PROBLEM REQUIREMENTS
Output the records exactly, and drop each picture.

***** MATERIAL PROVIDED *****

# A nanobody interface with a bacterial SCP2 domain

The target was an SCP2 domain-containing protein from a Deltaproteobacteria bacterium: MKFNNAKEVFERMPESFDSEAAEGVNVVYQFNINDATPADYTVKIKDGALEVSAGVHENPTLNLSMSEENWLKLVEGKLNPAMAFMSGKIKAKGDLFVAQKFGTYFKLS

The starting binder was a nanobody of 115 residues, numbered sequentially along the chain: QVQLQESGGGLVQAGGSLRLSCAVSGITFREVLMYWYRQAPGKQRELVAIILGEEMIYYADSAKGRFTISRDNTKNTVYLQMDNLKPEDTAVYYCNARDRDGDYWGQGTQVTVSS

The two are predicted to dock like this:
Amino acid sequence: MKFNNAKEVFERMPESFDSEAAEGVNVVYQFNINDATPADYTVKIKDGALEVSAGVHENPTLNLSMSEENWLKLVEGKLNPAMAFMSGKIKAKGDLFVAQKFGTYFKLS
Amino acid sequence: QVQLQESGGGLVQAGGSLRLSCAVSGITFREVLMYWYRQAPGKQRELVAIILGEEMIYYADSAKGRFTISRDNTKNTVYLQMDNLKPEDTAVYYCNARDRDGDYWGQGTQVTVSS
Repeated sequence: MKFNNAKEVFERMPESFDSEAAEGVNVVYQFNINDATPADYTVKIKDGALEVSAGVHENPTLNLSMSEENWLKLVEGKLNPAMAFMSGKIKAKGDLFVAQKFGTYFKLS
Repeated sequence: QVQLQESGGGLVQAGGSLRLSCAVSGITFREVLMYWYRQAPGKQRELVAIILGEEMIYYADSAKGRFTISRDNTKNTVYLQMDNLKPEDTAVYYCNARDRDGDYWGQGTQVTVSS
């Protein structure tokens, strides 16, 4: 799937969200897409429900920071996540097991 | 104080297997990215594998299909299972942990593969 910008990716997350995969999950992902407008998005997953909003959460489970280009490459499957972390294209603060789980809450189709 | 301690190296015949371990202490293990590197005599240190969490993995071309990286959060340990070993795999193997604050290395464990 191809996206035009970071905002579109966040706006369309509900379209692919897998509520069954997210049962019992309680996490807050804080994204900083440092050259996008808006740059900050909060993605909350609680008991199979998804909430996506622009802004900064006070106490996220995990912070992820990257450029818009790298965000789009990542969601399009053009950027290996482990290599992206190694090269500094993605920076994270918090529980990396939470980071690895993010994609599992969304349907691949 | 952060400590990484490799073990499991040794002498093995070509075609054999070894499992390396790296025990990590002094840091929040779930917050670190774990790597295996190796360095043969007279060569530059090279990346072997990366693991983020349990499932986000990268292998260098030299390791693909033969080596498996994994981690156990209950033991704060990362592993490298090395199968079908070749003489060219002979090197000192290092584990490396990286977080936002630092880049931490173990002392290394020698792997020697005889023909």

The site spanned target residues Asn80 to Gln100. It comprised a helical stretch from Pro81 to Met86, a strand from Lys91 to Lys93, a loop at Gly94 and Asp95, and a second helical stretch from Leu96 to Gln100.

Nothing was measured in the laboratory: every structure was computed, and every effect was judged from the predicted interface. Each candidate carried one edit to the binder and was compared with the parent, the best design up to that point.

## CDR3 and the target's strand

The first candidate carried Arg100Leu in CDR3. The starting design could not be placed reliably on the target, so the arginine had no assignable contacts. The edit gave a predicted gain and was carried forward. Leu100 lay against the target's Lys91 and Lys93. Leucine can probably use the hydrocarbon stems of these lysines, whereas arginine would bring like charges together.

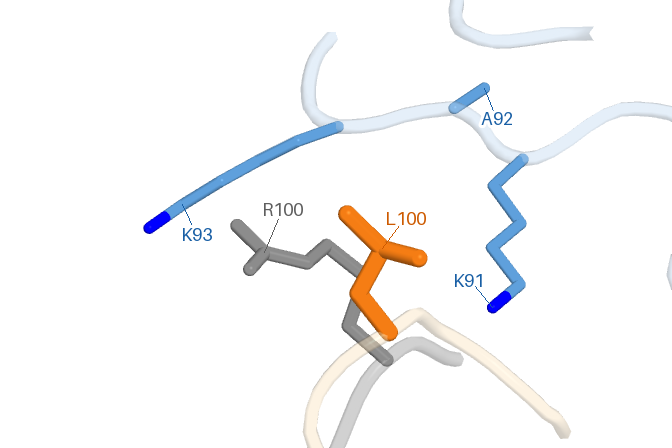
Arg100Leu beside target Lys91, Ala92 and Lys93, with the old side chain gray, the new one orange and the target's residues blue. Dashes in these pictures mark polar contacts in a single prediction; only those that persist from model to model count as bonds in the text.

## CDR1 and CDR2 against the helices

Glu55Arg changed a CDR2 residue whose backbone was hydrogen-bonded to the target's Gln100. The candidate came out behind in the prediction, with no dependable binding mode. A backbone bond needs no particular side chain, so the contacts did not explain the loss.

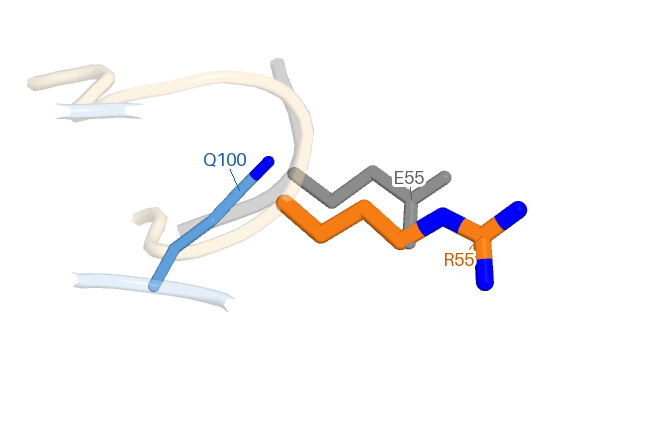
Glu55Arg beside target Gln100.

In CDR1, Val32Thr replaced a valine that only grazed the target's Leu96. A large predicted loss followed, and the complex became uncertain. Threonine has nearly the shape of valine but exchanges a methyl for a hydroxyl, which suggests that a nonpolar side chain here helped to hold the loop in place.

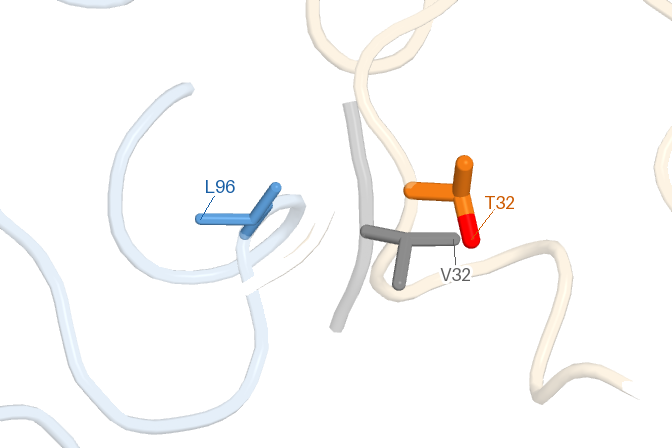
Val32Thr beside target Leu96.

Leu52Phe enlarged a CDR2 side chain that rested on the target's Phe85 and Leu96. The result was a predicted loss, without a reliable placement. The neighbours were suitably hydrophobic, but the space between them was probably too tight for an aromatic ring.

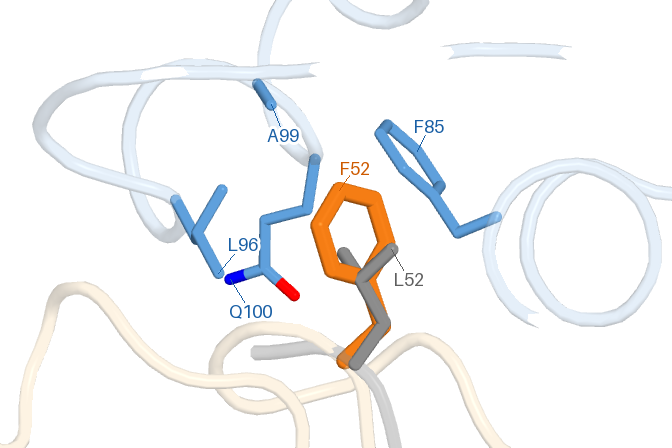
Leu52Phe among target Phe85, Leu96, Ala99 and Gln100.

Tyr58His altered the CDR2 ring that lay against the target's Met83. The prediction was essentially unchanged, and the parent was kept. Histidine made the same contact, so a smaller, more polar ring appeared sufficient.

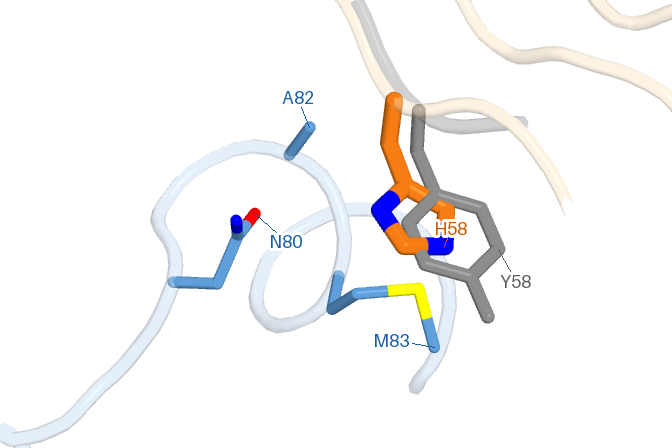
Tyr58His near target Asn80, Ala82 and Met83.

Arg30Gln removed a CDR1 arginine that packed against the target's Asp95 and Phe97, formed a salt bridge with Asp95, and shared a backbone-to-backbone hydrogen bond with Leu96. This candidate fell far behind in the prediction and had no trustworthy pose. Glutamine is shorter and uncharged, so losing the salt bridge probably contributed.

*****

SOLUTION
# A nanobody interface with a bacterial SCP2 domain

The target was an SCP2 domain-containing protein from a Deltaproteobacteria bacterium: MKFNNAKEVFERMPESFDSEAAEGVNVVYQFNINDATPADYTVKIKDGALEVSAGVHENPTLNLSMSEENWLKLVEGKLNPAMAFMSGKIKAKGDLFVAQKFGTYFKLS

The starting binder was a nanobody of 115 residues, numbered sequentially along the chain: QVQLQESGGGLVQAGGSLRLSCAVSGITFREVLMYWYRQAPGKQRELVAIILGEEMIYYADSAKGRFTISRDNTKNTVYLQMDNLKPEDTAVYYCNARDRDGDYWGQGTQVTVSS

The two are predicted to dock like this:
Amino acid sequence: MKFNNAKEVFERMPESFDSEAAEGVNVVYQFNINDATPADYTVKIKDGALEVSAGVHENPTLNLSMSEENWLKLVEGKLNPAMAFMSGKIKAKGDLFVAQKFGTYFKLS
Amino acid sequence: QVQLQESGGGLVQAGGSLRLSCAVSGITFREVLMYWYRQAPGKQRELVAIILGEEMIYYADSAKGRFTISRDNTKNTVYLQMDNLKPEDTAVYYCNARDRDGDYWGQGTQVTVSS
Repeated sequence: MKFNNAKEVFERMPESFDSEAAEGVNVVYQFNINDATPADYTVKIKDGALEVSAGVHENPTLNLSMSEENWLKLVEGKLNPAMAFMSGKIKAKGDLFVAQKFGTYFKLS
Repeated sequence: QVQLQESGGGLVQAGGSLRLSCAVSGITFREVLMYWYRQAPGKQRELVAIILGEEMIYYADSAKGRFTISRDNTKNTVYLQMDNLKPEDTAVYYCNARDRDGDYWGQGTQVTVSS
């Protein structure tokens, strides 16, 4: 799937969200897409429900920071996540097991 | 104080297997990215594998299909299972942990593969 910008990716997350995969999950992902407008998005997953909003959460489970280009490459499957972390294209603060789980809450189709 | 301690190296015949371990202490293990590197005599240190969490993995071309990286959060340990070993795999193997604050290395464990 191809996206035009970071905002579109966040706006369309509900379209692919897998509520069954997210049962019992309680996490807050804080994204900083440092050259996008808006740059900050909060993605909350609680008991199979998804909430996506622009802004900064006070106490996220995990912070992820990257450029818009790298965000789009990542969601399009053009950027290996482990290599992206190694090269500094993605920076994270918090529980990396939470980071690895993010994609599992969304349907691949 | 952060400590990484490799073990499991040794002498093995070509075609054999070894499992390396790296025990990590002094840091929040779930917050670190774990790597295996190796360095043969007279060569530059090279990346072997990366693991983020349990499932986000990268292998260098030299390791693909033969080596498996994994981690156990209950033991704060990362592993490298090395199968079908070749003489060219002979090197000192290092584990490396990286977080936002630092880049931490173990002392290394020698792997020697005889023909």

The site spanned target residues Asn80 to Gln100. It comprised a helical stretch from Pro81 to Met86, a strand from Lys91 to Lys93, a loop at Gly94 and Asp95, and a second helical stretch from Leu96 to Gln100.

Nothing was measured in the laboratory: every structure was computed, and every effect was judged from the predicted interface. Each candidate carried one edit to the binder and was compared with the parent, the best design up to that point.

## CDR3 and the target's strand

The first candidate carried Arg100Leu in CDR3. The starting design could not be placed reliably on the target, so the arginine had no assignable contacts. The edit gave a predicted gain and was carried forward. Leu100 lay against the target's Lys91 and Lys93. Leucine can probably use the hydrocarbon stems of these lysines, whereas arginine would bring like charges together.

Arg100Leu beside target Lys91, Ala92 and Lys93, with the old side chain gray, the new one orange and the target's residues blue. Dashes in these pictures mark polar contacts in a single prediction; only those that persist from model to model count as bonds in the text.

## CDR1 and CDR2 against the helices

Glu55Arg changed a CDR2 residue whose backbone was hydrogen-bonded to the target's Gln100. The candidate came out behind in the prediction, with no dependable binding mode. A backbone bond needs no particular side chain, so the contacts did not explain the loss.

Glu55Arg beside target Gln100.

In CDR1, Val32Thr replaced a valine that only grazed the target's Leu96. A large predicted loss followed, and the complex became uncertain. Threonine has nearly the shape of valine but exchanges a methyl for a hydroxyl, which suggests that a nonpolar side chain here helped to hold the loop in place.

Val32Thr beside target Leu96.

Leu52Phe enlarged a CDR2 side chain that rested on the target's Phe85 and Leu96. The result was a predicted loss, without a reliable placement. The neighbours were suitably hydrophobic, but the space between them was probably too tight for an aromatic ring.

Leu52Phe among target Phe85, Leu96, Ala99 and Gln100.

Tyr58His altered the CDR2 ring that lay against the target's Met83. The prediction was essentially unchanged, and the parent was kept. Histidine made the same contact, so a smaller, more polar ring appeared sufficient.

Tyr58His near target Asn80, Ala82 and Met83.

Arg30Gln removed a CDR1 arginine that packed against the target's Asp95 and Phe97, formed a salt bridge with Asp95, and shared a backbone-to-backbone hydrogen bond with Leu96. This candidate fell far behind in the prediction and had no trustworthy pose. Glutamine is shorter and uncharged, so losing the salt bridge probably contributed.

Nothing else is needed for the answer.